Work request: Find the line in the entries below that contains "The target is". Repeat it exactly, and every line after it through the line that contains "Result: It is".

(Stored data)

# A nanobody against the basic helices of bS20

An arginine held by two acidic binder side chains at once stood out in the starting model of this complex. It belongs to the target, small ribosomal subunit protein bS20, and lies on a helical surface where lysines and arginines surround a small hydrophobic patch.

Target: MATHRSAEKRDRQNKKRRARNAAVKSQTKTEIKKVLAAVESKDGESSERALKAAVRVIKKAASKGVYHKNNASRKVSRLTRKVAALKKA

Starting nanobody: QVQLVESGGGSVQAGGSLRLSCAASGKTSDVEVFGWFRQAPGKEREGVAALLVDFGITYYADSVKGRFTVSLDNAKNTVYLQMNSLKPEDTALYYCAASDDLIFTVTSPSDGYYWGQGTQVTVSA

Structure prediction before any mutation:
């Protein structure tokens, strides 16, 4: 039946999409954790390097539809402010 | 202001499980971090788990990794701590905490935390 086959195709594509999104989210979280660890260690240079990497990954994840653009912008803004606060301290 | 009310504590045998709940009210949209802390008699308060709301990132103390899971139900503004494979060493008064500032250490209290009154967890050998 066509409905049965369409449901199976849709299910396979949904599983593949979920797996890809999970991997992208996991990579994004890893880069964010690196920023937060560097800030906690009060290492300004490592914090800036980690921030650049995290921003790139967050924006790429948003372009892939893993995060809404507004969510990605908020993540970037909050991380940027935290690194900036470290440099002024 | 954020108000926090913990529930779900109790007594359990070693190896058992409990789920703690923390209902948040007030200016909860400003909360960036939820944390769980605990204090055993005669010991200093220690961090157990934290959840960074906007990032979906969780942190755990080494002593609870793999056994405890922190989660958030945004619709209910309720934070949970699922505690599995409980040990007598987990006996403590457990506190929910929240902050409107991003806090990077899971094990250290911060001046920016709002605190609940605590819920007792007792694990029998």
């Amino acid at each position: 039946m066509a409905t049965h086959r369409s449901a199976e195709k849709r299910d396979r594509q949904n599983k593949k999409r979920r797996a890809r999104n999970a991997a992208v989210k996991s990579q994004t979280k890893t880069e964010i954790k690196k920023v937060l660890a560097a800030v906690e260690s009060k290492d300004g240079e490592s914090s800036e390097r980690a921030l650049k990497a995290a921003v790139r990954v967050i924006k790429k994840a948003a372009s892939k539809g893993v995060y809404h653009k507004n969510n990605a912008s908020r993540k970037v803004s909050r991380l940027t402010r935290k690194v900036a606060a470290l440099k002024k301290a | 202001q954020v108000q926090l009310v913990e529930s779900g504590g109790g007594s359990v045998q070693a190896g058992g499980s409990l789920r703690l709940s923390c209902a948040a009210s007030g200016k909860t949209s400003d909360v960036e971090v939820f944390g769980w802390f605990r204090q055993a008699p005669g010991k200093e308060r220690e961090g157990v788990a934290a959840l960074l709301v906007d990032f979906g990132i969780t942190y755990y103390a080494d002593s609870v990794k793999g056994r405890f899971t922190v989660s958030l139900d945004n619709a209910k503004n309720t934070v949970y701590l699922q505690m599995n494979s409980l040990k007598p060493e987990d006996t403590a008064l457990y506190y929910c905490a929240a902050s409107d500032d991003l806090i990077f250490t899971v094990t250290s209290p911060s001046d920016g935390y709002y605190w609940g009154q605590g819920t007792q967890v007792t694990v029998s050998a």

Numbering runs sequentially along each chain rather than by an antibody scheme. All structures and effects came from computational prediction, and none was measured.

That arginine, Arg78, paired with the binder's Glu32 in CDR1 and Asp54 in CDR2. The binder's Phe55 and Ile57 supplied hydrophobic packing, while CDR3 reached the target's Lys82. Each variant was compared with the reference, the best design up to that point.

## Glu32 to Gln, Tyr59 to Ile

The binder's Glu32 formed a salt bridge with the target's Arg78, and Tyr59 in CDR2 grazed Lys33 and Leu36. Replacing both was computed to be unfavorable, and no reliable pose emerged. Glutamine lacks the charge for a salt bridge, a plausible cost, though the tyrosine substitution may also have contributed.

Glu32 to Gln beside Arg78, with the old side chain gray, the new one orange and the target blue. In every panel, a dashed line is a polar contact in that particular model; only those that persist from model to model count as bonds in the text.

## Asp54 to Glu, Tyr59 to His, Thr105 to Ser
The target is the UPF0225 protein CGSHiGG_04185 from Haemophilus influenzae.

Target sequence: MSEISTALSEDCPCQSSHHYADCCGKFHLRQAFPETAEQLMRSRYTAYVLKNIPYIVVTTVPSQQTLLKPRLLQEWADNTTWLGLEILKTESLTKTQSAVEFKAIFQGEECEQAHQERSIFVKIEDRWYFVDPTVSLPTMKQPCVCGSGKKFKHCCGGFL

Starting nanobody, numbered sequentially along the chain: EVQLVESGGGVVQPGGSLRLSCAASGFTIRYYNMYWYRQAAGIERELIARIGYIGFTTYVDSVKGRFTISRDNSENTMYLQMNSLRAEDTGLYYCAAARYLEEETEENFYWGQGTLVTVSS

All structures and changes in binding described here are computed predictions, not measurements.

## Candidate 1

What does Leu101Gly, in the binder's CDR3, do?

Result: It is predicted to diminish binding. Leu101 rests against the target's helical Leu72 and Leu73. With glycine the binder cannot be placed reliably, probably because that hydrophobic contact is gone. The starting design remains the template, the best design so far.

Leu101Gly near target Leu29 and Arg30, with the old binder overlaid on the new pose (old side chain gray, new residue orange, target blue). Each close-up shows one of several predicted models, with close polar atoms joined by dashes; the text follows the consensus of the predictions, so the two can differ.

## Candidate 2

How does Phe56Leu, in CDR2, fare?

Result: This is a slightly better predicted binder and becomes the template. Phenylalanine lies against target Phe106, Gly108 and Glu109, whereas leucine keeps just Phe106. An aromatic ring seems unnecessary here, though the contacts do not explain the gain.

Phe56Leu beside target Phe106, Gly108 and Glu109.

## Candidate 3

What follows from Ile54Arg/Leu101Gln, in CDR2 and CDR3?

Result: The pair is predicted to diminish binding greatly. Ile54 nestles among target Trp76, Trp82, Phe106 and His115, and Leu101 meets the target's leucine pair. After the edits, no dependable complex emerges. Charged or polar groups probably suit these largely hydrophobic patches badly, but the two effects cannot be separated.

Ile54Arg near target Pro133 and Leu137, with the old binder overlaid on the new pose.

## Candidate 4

Worked solution:
The target is the UPF0225 protein CGSHiGG_04185 from Haemophilus influenzae.

Target sequence: MSEISTALSEDCPCQSSHHYADCCGKFHLRQAFPETAEQLMRSRYTAYVLKNIPYIVVTTVPSQQTLLKPRLLQEWADNTTWLGLEILKTESLTKTQSAVEFKAIFQGEECEQAHQERSIFVKIEDRWYFVDPTVSLPTMKQPCVCGSGKKFKHCCGGFL

Starting nanobody, numbered sequentially along the chain: EVQLVESGGGVVQPGGSLRLSCAASGFTIRYYNMYWYRQAAGIERELIARIGYIGFTTYVDSVKGRFTISRDNSENTMYLQMNSLRAEDTGLYYCAAARYLEEETEENFYWGQGTLVTVSS

All structures and changes in binding described here are computed predictions, not measurements.

## Candidate 1

What does Leu101Gly, in the binder's CDR3, do?

Result: It is predicted to diminish binding. Leu101 rests against the target's helical Leu72 and Leu73. With glycine the binder cannot be placed reliably, probably because that hydrophobic contact is gone. The starting design remains the template, the best design so far.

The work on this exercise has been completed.